● TASK BRIEF: An exact, complete copy of the entries below is required, minus any pictures.

Dataset items:
----
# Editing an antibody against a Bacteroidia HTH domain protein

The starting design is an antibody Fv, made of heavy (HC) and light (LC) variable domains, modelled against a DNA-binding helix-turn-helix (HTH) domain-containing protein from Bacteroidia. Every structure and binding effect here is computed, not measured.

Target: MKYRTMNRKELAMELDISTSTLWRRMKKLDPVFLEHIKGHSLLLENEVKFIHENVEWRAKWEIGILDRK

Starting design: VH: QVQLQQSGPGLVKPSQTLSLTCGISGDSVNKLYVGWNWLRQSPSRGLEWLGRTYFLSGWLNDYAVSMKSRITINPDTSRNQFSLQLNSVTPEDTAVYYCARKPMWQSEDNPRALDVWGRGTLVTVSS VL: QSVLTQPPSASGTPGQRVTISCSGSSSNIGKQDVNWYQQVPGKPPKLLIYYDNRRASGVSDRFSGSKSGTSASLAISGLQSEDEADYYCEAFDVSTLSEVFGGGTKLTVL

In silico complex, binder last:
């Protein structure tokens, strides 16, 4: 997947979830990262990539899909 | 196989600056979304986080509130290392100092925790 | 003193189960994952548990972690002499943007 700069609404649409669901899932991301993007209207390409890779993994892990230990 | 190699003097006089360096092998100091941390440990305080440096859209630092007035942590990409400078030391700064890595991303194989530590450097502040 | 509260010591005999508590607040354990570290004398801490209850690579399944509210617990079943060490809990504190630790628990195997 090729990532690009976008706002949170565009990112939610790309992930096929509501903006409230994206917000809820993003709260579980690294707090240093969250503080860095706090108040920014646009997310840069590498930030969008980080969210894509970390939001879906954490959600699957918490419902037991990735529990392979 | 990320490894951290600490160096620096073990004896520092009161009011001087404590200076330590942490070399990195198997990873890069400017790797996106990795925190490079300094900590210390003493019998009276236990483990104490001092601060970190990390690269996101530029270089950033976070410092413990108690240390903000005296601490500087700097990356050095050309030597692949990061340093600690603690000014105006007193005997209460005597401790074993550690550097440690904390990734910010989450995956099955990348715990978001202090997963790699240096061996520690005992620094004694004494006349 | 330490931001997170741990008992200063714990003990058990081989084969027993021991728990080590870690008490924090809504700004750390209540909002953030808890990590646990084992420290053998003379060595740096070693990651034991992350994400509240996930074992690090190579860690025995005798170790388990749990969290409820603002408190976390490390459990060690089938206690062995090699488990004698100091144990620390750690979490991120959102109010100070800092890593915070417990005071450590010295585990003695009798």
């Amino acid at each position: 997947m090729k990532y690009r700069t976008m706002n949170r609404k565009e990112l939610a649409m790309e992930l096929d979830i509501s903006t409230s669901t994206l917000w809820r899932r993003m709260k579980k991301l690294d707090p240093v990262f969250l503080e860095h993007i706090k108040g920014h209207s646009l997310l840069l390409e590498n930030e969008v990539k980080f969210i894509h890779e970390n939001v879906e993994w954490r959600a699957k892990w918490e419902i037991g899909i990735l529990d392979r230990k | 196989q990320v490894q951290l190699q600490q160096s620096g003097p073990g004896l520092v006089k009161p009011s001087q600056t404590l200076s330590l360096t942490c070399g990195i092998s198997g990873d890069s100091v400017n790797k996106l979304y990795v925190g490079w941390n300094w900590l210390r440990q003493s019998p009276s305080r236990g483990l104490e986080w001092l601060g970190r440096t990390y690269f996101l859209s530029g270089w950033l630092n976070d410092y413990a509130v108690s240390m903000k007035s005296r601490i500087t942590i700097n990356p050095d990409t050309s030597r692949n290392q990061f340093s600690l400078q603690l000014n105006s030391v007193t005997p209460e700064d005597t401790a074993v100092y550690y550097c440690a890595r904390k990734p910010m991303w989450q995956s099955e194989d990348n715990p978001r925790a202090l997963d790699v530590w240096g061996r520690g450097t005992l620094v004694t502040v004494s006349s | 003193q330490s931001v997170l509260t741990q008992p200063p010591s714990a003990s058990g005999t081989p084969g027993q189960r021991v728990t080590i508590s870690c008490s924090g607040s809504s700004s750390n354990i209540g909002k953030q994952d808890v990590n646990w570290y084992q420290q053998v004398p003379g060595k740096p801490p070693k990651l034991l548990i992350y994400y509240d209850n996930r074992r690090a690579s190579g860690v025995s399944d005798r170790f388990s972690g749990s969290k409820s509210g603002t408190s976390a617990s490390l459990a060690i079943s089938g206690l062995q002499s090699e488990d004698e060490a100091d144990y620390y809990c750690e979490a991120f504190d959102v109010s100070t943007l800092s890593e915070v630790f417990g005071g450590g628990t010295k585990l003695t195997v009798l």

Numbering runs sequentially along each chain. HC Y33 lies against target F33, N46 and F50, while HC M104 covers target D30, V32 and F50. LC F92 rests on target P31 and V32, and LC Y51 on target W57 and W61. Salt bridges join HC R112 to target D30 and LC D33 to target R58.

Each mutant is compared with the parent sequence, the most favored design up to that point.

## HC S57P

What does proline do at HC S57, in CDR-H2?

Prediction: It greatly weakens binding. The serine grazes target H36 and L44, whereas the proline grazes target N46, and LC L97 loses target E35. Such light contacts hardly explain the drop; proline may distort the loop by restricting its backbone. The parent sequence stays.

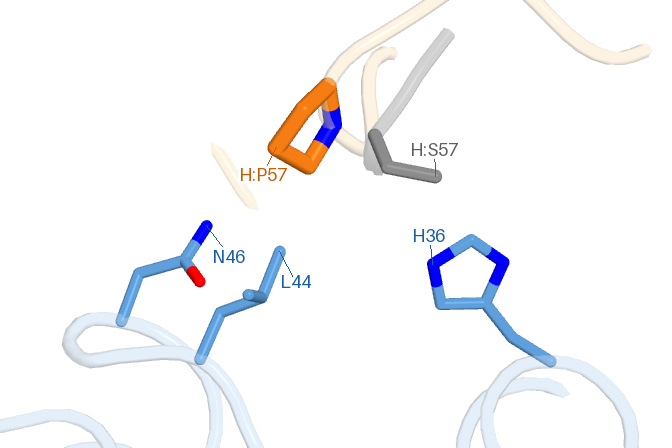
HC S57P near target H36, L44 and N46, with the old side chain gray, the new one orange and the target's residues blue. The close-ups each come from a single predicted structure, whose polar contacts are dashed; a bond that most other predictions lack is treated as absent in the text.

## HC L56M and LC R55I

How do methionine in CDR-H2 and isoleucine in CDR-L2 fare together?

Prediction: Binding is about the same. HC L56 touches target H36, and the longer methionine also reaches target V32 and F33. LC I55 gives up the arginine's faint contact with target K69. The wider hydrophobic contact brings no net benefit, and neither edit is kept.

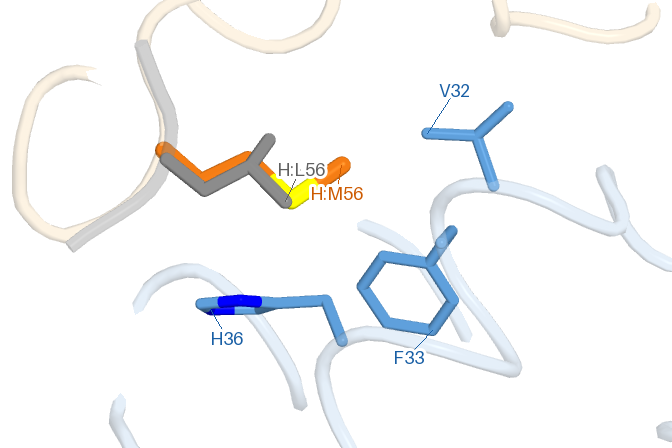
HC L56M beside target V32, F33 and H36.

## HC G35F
----
● SOLUTION FOR THIS TASK:
# Editing an antibody against a Bacteroidia HTH domain protein

The starting design is an antibody Fv, made of heavy (HC) and light (LC) variable domains, modelled against a DNA-binding helix-turn-helix (HTH) domain-containing protein from Bacteroidia. Every structure and binding effect here is computed, not measured.

Target: MKYRTMNRKELAMELDISTSTLWRRMKKLDPVFLEHIKGHSLLLENEVKFIHENVEWRAKWEIGILDRK

Starting design: VH: QVQLQQSGPGLVKPSQTLSLTCGISGDSVNKLYVGWNWLRQSPSRGLEWLGRTYFLSGWLNDYAVSMKSRITINPDTSRNQFSLQLNSVTPEDTAVYYCARKPMWQSEDNPRALDVWGRGTLVTVSS VL: QSVLTQPPSASGTPGQRVTISCSGSSSNIGKQDVNWYQQVPGKPPKLLIYYDNRRASGVSDRFSGSKSGTSASLAISGLQSEDEADYYCEAFDVSTLSEVFGGGTKLTVL

In silico complex, binder last:
């Protein structure tokens, strides 16, 4: 997947979830990262990539899909 | 196989600056979304986080509130290392100092925790 | 003193189960994952548990972690002499943007 700069609404649409669901899932991301993007209207390409890779993994892990230990 | 190699003097006089360096092998100091941390440990305080440096859209630092007035942590990409400078030391700064890595991303194989530590450097502040 | 509260010591005999508590607040354990570290004398801490209850690579399944509210617990079943060490809990504190630790628990195997 090729990532690009976008706002949170565009990112939610790309992930096929509501903006409230994206917000809820993003709260579980690294707090240093969250503080860095706090108040920014646009997310840069590498930030969008980080969210894509970390939001879906954490959600699957918490419902037991990735529990392979 | 990320490894951290600490160096620096073990004896520092009161009011001087404590200076330590942490070399990195198997990873890069400017790797996106990795925190490079300094900590210390003493019998009276236990483990104490001092601060970190990390690269996101530029270089950033976070410092413990108690240390903000005296601490500087700097990356050095050309030597692949990061340093600690603690000014105006007193005997209460005597401790074993550690550097440690904390990734910010989450995956099955990348715990978001202090997963790699240096061996520690005992620094004694004494006349 | 330490931001997170741990008992200063714990003990058990081989084969027993021991728990080590870690008490924090809504700004750390209540909002953030808890990590646990084992420290053998003379060595740096070693990651034991992350994400509240996930074992690090190579860690025995005798170790388990749990969290409820603002408190976390490390459990060690089938206690062995090699488990004698100091144990620390750690979490991120959102109010100070800092890593915070417990005071450590010295585990003695009798």
């Amino acid at each position: 997947m090729k990532y690009r700069t976008m706002n949170r609404k565009e990112l939610a649409m790309e992930l096929d979830i509501s903006t409230s669901t994206l917000w809820r899932r993003m709260k579980k991301l690294d707090p240093v990262f969250l503080e860095h993007i706090k108040g920014h209207s646009l997310l840069l390409e590498n930030e969008v990539k980080f969210i894509h890779e970390n939001v879906e993994w954490r959600a699957k892990w918490e419902i037991g899909i990735l529990d392979r230990k | 196989q990320v490894q951290l190699q600490q160096s620096g003097p073990g004896l520092v006089k009161p009011s001087q600056t404590l200076s330590l360096t942490c070399g990195i092998s198997g990873d890069s100091v400017n790797k996106l979304y990795v925190g490079w941390n300094w900590l210390r440990q003493s019998p009276s305080r236990g483990l104490e986080w001092l601060g970190r440096t990390y690269f996101l859209s530029g270089w950033l630092n976070d410092y413990a509130v108690s240390m903000k007035s005296r601490i500087t942590i700097n990356p050095d990409t050309s030597r692949n290392q990061f340093s600690l400078q603690l000014n105006s030391v007193t005997p209460e700064d005597t401790a074993v100092y550690y550097c440690a890595r904390k990734p910010m991303w989450q995956s099955e194989d990348n715990p978001r925790a202090l997963d790699v530590w240096g061996r520690g450097t005992l620094v004694t502040v004494s006349s | 003193q330490s931001v997170l509260t741990q008992p200063p010591s714990a003990s058990g005999t081989p084969g027993q189960r021991v728990t080590i508590s870690c008490s924090g607040s809504s700004s750390n354990i209540g909002k953030q994952d808890v990590n646990w570290y084992q420290q053998v004398p003379g060595k740096p801490p070693k990651l034991l548990i992350y994400y509240d209850n996930r074992r690090a690579s190579g860690v025995s399944d005798r170790f388990s972690g749990s969290k409820s509210g603002t408190s976390a617990s490390l459990a060690i079943s089938g206690l062995q002499s090699e488990d004698e060490a100091d144990y620390y809990c750690e979490a991120f504190d959102v109010s100070t943007l800092s890593e915070v630790f417990g005071g450590g628990t010295k585990l003695t195997v009798l």

Numbering runs sequentially along each chain. HC Y33 lies against target F33, N46 and F50, while HC M104 covers target D30, V32 and F50. LC F92 rests on target P31 and V32, and LC Y51 on target W57 and W61. Salt bridges join HC R112 to target D30 and LC D33 to target R58.

Each mutant is compared with the parent sequence, the most favored design up to that point.

## HC S57P

What does proline do at HC S57, in CDR-H2?

Prediction: It greatly weakens binding. The serine grazes target H36 and L44, whereas the proline grazes target N46, and LC L97 loses target E35. Such light contacts hardly explain the drop; proline may distort the loop by restricting its backbone. The parent sequence stays.

HC S57P near target H36, L44 and N46, with the old side chain gray, the new one orange and the target's residues blue. The close-ups each come from a single predicted structure, whose polar contacts are dashed; a bond that most other predictions lack is treated as absent in the text.

## HC L56M and LC R55I

How do methionine in CDR-H2 and isoleucine in CDR-L2 fare together?

Prediction: Binding is about the same. HC L56 touches target H36, and the longer methionine also reaches target V32 and F33. LC I55 gives up the arginine's faint contact with target K69. The wider hydrophobic contact brings no net benefit, and neither edit is kept.

HC L56M beside target V32, F33 and H36.

## HC G35F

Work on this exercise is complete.